◆ **WHAT YOU SHOULD DO**:
Required from the data below: the exact lines starting at the line containing "A: Probably a" and ending at the line containing "Close-up of p.Asn40Asp", with both ends kept and all pictures dropped.

── DATA FOR ANALYSIS

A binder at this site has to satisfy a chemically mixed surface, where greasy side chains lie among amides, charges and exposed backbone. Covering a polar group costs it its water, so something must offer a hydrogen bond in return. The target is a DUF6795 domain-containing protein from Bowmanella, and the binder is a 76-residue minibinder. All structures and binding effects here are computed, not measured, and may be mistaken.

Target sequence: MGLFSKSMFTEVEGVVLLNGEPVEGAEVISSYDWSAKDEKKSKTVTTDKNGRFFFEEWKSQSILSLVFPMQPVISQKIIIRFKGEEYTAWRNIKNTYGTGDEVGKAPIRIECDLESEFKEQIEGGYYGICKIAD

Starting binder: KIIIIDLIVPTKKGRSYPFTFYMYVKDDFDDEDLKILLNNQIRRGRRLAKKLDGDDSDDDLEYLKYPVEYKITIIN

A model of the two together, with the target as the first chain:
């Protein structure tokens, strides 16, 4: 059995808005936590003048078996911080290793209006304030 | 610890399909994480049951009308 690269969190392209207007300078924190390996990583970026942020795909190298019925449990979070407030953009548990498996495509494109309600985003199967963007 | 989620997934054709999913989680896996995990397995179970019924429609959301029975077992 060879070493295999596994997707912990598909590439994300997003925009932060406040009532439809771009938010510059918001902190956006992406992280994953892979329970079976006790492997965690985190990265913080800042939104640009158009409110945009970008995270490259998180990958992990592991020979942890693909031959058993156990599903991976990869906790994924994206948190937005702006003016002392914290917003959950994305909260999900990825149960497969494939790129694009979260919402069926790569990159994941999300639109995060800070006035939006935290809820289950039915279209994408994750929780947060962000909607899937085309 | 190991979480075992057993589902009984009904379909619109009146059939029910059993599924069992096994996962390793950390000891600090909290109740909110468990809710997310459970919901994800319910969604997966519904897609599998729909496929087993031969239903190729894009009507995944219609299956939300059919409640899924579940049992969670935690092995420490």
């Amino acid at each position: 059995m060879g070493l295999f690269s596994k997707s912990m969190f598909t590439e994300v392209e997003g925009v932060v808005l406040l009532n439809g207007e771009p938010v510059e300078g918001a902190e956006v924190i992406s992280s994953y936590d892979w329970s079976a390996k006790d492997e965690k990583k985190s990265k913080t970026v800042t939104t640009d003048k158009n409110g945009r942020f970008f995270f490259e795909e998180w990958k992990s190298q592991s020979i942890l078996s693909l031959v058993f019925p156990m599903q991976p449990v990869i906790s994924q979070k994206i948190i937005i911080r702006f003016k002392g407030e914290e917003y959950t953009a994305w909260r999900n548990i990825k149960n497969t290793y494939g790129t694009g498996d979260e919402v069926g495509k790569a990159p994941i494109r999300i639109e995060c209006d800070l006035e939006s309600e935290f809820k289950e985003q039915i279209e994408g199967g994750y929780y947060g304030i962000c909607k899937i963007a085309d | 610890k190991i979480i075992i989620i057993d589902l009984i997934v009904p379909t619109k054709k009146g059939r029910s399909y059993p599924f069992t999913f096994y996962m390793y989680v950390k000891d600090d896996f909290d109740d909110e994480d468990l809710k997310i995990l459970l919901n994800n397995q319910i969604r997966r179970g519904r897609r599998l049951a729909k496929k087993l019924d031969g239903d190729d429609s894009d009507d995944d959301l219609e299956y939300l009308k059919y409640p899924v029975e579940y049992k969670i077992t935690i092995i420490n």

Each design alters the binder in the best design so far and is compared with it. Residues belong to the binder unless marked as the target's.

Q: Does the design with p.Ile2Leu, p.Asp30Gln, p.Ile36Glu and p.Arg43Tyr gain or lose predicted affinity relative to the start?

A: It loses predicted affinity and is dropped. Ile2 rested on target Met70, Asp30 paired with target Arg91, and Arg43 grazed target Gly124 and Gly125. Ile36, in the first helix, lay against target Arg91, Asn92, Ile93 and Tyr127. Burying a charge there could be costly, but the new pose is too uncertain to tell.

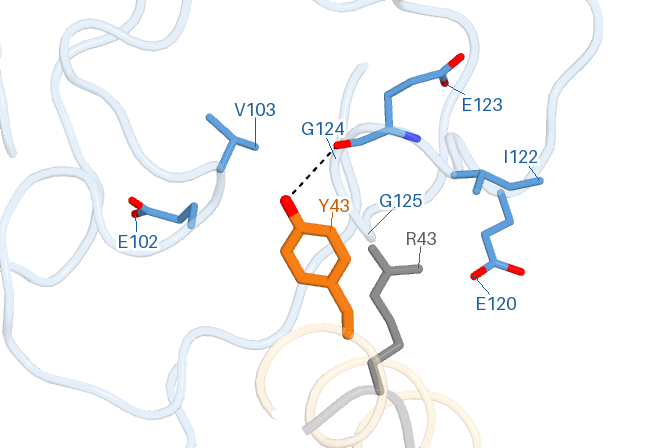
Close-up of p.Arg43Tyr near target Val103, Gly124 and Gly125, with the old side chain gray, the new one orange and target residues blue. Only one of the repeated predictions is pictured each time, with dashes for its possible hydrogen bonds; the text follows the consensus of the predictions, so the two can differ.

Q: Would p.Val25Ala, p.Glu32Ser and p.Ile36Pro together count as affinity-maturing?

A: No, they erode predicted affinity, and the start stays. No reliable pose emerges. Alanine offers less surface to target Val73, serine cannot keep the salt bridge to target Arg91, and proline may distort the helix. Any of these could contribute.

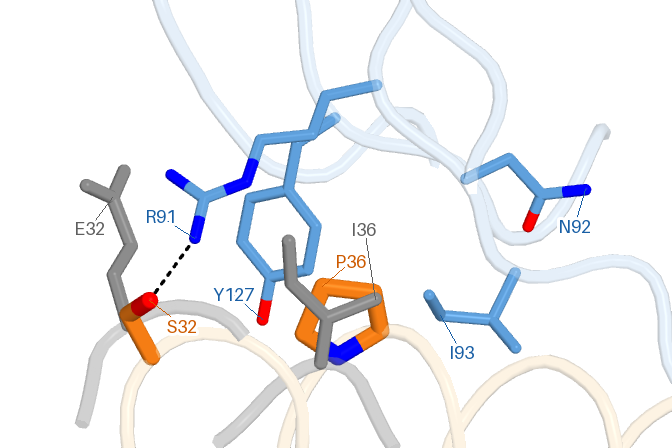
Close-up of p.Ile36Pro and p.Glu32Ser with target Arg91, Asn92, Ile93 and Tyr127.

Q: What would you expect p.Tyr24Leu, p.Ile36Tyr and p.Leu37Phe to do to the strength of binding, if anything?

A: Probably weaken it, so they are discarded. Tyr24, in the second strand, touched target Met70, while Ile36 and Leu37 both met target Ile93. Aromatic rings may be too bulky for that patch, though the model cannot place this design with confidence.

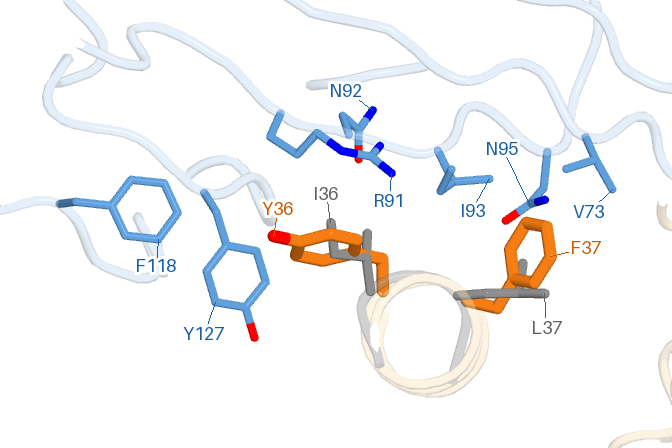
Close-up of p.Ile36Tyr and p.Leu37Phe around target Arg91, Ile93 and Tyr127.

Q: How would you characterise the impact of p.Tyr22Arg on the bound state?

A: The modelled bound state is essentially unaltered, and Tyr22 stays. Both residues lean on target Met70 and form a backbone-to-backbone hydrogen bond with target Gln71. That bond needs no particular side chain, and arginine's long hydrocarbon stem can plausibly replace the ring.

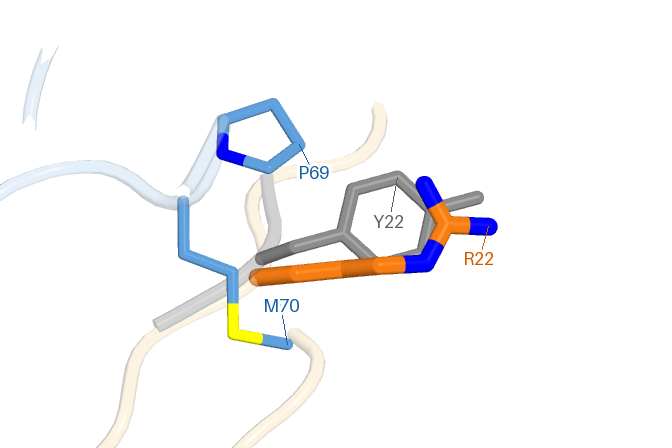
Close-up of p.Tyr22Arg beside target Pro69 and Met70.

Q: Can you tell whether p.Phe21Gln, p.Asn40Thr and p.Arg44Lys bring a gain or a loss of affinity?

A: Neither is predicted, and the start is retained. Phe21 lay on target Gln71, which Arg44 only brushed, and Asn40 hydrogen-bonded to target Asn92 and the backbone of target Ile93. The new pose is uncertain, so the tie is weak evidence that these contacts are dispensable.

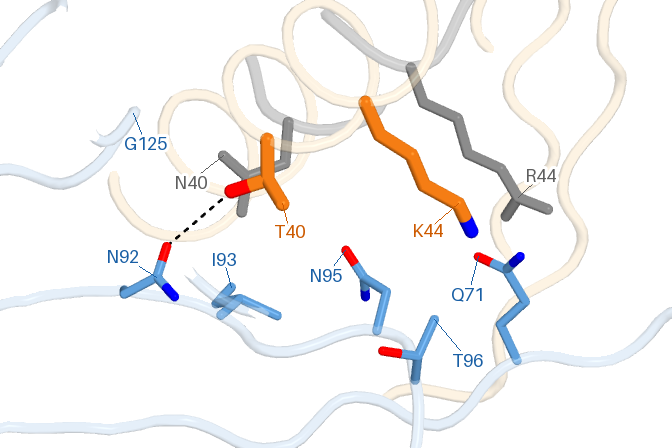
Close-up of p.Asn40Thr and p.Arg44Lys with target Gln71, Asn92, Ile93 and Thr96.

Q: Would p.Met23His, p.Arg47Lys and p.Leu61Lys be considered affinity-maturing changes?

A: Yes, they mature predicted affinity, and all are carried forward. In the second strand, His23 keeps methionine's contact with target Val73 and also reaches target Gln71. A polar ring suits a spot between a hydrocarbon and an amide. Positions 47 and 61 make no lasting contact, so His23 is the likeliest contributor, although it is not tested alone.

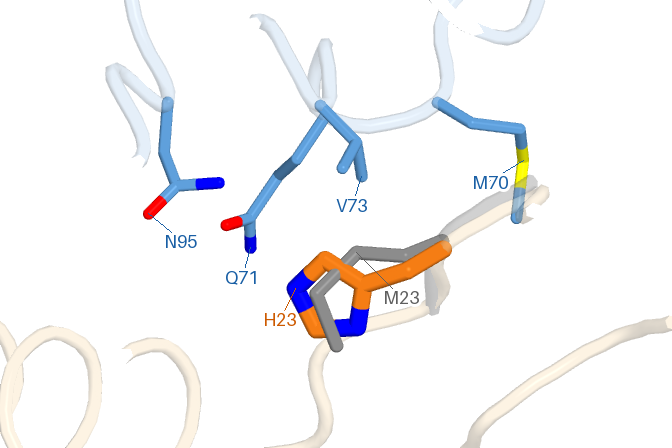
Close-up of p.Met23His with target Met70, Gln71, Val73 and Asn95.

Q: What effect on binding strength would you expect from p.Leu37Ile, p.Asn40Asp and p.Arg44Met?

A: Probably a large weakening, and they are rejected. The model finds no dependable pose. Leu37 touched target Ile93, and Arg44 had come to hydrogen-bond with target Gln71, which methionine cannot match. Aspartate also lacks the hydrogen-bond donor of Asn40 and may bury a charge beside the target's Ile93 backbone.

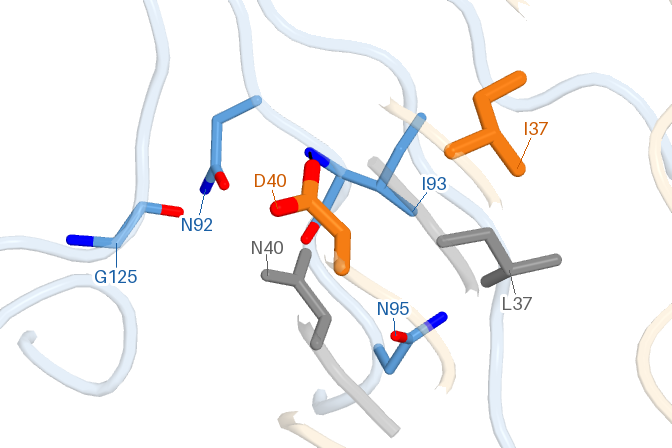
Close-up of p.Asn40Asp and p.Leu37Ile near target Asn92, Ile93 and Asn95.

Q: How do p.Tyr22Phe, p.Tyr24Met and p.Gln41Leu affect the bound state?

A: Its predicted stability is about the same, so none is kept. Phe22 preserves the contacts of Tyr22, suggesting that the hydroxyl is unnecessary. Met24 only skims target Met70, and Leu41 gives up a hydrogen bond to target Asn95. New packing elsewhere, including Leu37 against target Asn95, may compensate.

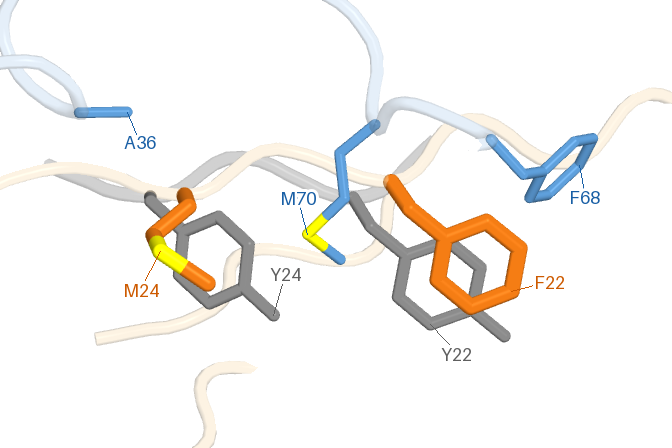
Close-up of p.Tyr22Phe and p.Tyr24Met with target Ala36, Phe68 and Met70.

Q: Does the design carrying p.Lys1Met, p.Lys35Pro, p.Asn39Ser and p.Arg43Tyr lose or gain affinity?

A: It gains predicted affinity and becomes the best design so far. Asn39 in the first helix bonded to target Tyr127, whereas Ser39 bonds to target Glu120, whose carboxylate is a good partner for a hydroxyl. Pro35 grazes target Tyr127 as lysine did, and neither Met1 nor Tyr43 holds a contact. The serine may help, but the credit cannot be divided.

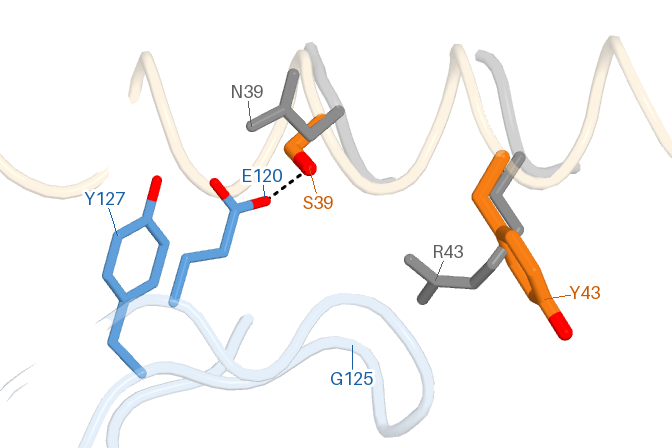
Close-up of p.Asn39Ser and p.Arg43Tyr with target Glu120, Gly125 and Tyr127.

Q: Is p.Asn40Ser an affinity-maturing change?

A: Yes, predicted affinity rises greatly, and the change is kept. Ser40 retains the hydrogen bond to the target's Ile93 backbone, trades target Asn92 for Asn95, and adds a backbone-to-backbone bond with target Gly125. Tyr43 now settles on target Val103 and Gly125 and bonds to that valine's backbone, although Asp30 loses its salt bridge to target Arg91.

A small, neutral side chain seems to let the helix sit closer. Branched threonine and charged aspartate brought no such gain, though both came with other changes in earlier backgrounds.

────

◆ **PROBLEM SOLUTION**:
A: Probably a large weakening, and they are rejected. The model finds no dependable pose. Leu37 touched target Ile93, and Arg44 had come to hydrogen-bond with target Gln71, which methionine cannot match. Aspartate also lacks the hydrogen-bond donor of Asn40 and may bury a charge beside the target's Ile93 backbone.

Close-up of p.Asn40Asp and p.Leu37Ile near target Asn92, Ile93 and Asn95.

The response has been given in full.